[Data under study — start]

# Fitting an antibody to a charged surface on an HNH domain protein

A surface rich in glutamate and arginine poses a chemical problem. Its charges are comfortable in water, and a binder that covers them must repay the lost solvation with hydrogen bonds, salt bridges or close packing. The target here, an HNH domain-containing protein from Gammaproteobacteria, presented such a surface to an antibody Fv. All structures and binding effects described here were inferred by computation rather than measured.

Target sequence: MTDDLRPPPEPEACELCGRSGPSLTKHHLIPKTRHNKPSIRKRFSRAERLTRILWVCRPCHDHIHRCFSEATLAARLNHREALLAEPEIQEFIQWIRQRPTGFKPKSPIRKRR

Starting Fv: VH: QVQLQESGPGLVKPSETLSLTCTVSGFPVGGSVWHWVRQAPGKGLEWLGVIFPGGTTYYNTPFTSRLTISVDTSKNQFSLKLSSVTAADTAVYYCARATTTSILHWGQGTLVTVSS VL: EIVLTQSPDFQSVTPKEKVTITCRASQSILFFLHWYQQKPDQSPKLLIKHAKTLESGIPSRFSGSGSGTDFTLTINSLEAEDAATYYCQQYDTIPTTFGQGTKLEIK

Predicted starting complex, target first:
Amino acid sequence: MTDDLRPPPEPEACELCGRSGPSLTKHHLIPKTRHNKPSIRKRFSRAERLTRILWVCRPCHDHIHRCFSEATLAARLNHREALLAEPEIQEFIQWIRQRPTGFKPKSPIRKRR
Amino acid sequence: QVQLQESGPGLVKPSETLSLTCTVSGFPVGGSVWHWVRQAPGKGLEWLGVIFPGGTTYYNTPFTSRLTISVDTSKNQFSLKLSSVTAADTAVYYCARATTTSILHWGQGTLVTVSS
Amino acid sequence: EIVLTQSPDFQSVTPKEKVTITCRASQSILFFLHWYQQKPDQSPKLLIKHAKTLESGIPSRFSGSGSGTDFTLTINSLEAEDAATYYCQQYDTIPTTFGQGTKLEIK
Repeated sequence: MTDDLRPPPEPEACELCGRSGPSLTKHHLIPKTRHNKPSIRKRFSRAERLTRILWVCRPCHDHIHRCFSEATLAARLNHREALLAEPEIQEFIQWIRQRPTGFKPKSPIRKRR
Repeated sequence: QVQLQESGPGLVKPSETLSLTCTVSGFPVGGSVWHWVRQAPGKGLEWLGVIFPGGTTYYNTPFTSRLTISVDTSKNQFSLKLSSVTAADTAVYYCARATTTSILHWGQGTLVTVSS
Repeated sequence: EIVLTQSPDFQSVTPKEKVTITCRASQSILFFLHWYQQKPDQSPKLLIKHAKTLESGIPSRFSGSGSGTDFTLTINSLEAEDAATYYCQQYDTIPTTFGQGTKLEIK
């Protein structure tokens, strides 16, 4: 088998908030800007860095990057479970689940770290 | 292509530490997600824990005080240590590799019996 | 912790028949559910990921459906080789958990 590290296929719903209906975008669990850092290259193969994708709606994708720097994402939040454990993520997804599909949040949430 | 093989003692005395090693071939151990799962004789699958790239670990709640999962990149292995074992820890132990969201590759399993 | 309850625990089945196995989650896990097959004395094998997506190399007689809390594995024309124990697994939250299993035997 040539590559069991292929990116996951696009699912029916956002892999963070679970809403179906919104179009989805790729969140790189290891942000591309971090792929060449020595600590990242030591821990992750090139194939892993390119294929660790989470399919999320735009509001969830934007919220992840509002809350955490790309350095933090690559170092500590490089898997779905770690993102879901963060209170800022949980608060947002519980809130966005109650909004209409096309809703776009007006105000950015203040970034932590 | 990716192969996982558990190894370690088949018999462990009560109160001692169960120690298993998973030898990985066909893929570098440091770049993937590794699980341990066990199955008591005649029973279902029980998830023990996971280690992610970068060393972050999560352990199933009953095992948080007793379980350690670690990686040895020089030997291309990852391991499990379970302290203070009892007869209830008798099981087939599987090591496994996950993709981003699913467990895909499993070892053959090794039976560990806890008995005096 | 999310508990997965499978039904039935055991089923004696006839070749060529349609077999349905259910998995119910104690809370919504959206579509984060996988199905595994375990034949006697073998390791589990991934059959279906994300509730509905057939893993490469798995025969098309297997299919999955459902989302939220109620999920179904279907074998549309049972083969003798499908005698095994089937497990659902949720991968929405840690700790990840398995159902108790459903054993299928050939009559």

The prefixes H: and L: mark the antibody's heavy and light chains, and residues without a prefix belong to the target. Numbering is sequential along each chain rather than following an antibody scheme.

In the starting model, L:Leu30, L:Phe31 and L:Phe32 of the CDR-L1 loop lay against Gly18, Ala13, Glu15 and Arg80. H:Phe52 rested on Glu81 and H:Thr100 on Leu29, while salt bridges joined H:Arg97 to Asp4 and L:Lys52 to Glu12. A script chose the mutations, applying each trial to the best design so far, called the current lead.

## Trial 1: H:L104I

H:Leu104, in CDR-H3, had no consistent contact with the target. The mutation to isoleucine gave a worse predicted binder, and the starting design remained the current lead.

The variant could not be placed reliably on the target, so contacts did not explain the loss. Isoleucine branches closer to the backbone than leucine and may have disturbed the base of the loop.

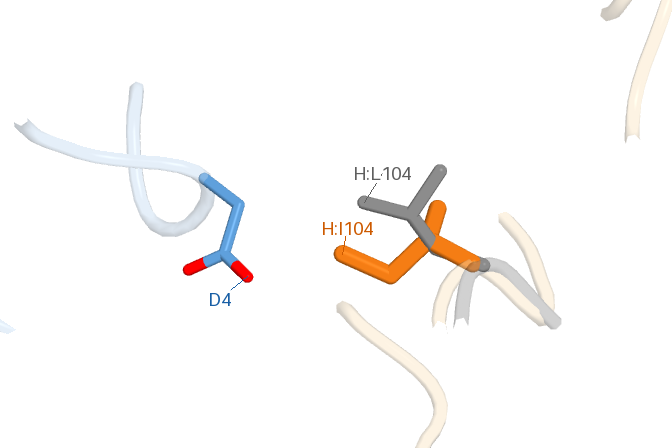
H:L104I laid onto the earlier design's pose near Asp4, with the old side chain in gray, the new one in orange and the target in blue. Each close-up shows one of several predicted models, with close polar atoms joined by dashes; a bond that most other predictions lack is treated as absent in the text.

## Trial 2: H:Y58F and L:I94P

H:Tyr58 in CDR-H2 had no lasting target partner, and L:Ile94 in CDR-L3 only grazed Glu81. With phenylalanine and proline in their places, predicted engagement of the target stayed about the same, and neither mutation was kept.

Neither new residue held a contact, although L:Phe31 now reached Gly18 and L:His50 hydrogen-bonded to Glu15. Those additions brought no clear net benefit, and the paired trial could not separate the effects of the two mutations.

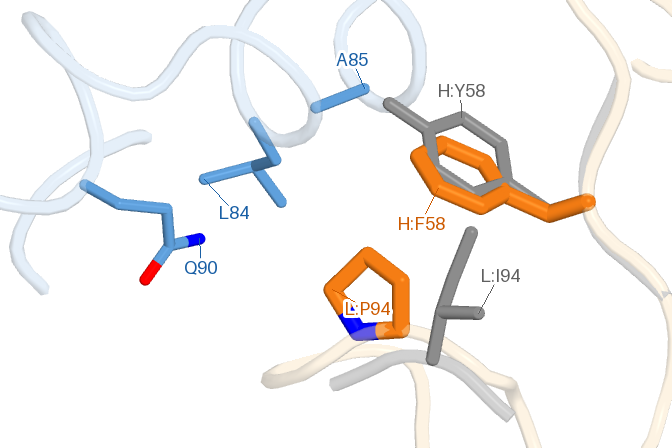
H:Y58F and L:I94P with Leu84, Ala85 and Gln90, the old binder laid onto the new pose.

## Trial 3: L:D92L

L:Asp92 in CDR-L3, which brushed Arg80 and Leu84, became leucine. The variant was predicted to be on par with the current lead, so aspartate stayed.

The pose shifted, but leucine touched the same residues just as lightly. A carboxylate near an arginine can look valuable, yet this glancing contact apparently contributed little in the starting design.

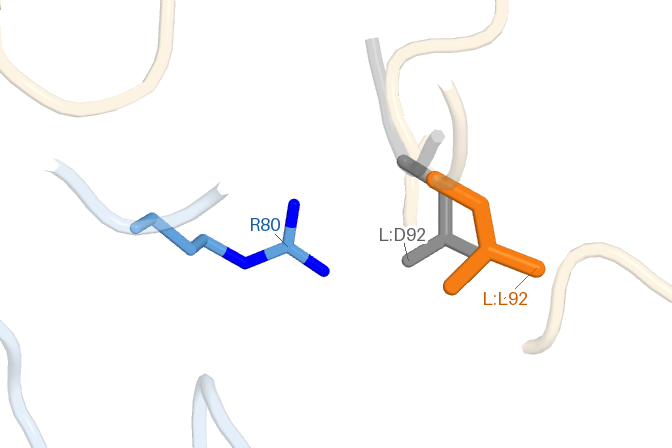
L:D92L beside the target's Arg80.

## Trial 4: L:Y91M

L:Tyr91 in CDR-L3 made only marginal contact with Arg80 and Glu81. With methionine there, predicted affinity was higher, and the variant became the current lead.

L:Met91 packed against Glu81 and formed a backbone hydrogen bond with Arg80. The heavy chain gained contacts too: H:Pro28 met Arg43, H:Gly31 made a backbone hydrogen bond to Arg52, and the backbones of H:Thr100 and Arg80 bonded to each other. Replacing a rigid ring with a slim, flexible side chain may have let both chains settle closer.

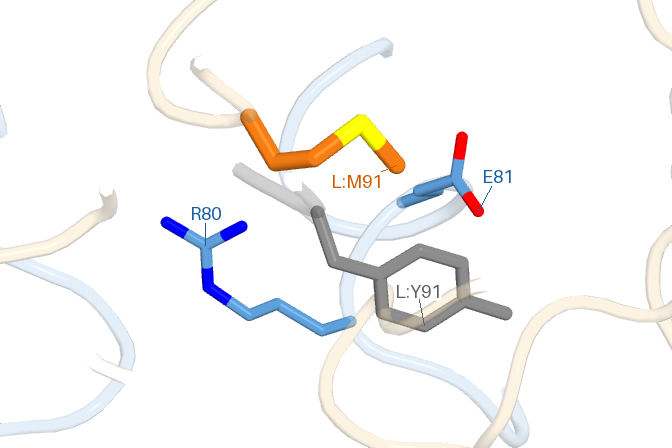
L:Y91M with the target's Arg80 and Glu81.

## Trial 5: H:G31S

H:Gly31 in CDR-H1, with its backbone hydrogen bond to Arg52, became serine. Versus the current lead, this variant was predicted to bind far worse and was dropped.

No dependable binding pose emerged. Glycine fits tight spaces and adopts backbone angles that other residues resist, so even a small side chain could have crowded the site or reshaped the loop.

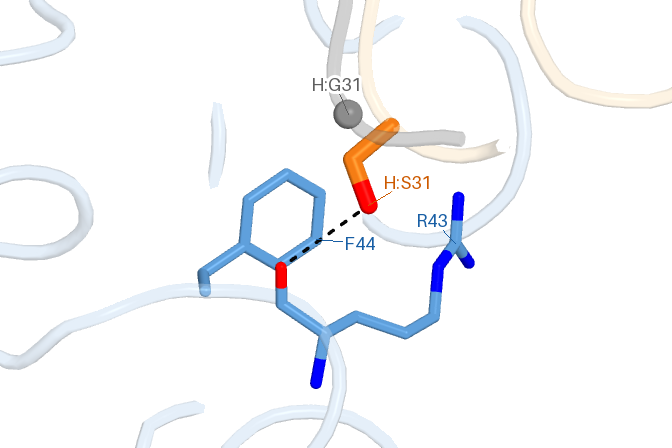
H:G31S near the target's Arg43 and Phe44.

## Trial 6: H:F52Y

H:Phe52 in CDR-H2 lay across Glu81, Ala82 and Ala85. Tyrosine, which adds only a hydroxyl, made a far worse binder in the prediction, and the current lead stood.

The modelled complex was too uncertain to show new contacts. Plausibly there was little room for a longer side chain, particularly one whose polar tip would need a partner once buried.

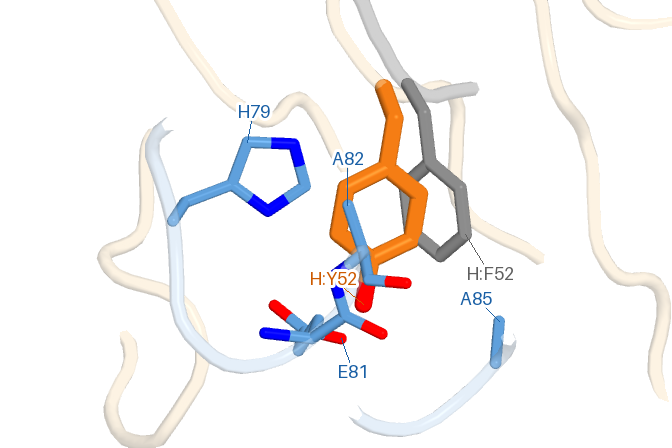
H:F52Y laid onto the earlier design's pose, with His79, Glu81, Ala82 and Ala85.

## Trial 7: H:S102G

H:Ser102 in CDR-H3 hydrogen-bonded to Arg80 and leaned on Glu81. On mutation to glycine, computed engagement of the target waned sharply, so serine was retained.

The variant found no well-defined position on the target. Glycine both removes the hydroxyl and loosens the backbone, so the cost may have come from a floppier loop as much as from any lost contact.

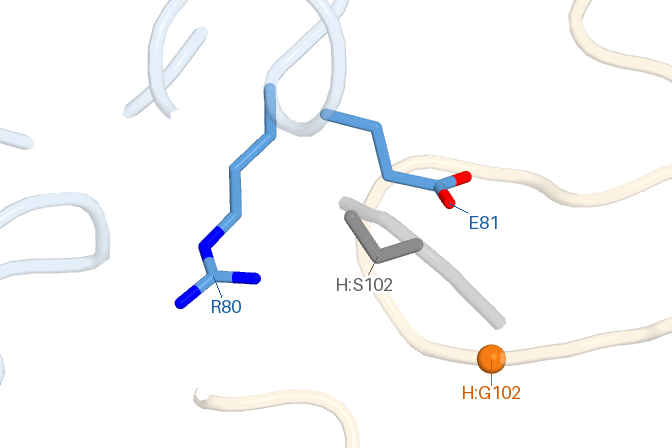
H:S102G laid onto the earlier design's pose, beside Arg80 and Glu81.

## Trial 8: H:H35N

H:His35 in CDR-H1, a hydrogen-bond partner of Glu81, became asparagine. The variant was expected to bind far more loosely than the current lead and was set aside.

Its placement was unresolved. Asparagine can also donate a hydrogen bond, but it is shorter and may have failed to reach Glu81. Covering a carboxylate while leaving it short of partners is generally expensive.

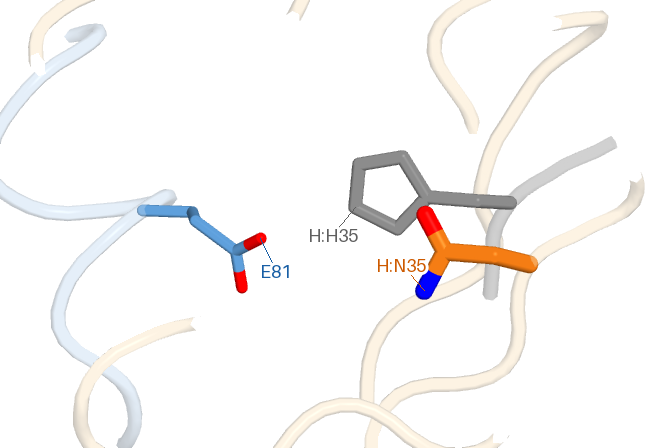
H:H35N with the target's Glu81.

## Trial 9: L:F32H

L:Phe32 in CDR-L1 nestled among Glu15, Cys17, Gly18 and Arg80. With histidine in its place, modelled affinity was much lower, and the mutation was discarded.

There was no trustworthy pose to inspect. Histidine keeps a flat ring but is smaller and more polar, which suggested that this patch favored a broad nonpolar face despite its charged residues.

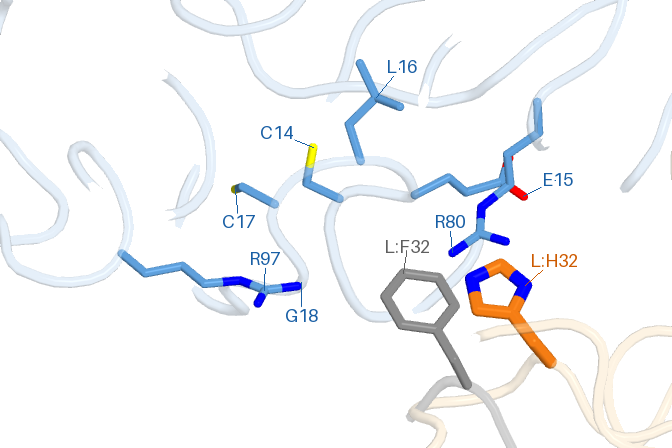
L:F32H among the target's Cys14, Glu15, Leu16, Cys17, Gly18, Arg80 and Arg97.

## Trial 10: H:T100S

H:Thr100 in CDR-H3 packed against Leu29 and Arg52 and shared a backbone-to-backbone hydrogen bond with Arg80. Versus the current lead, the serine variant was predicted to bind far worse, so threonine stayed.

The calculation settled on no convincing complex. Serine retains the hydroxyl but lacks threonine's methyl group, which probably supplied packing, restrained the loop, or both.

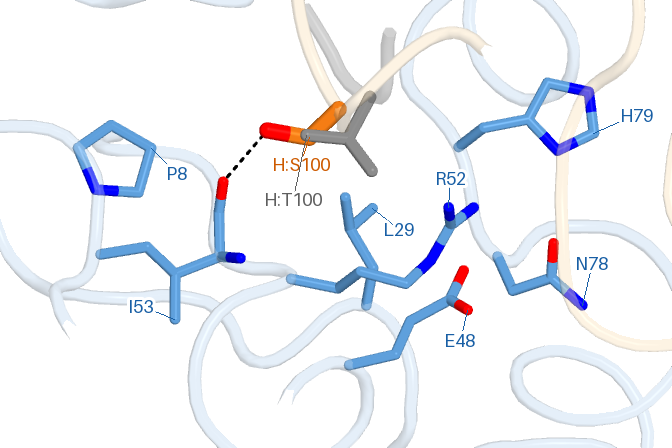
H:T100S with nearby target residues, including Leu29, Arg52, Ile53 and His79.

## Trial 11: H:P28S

[Data under study — finish]

(Aim of the exercise):
Restate, exactly as they appear, the line with "Its placement was" and all the lines after it up to the end of the data above; images do not belong in the copy.

(Answer to the exercise):
Its placement was unresolved. Asparagine can also donate a hydrogen bond, but it is shorter and may have failed to reach Glu81. Covering a carboxylate while leaving it short of partners is generally expensive.

H:H35N with the target's Glu81.

## Trial 9: L:F32H

L:Phe32 in CDR-L1 nestled among Glu15, Cys17, Gly18 and Arg80. With histidine in its place, modelled affinity was much lower, and the mutation was discarded.

There was no trustworthy pose to inspect. Histidine keeps a flat ring but is smaller and more polar, which suggested that this patch favored a broad nonpolar face despite its charged residues.

L:F32H among the target's Cys14, Glu15, Leu16, Cys17, Gly18, Arg80 and Arg97.

## Trial 10: H:T100S

H:Thr100 in CDR-H3 packed against Leu29 and Arg52 and shared a backbone-to-backbone hydrogen bond with Arg80. Versus the current lead, the serine variant was predicted to bind far worse, so threonine stayed.

The calculation settled on no convincing complex. Serine retains the hydroxyl but lacks threonine's methyl group, which probably supplied packing, restrained the loop, or both.

H:T100S with nearby target residues, including Leu29, Arg52, Ile53 and His79.

## Trial 11: H:P28S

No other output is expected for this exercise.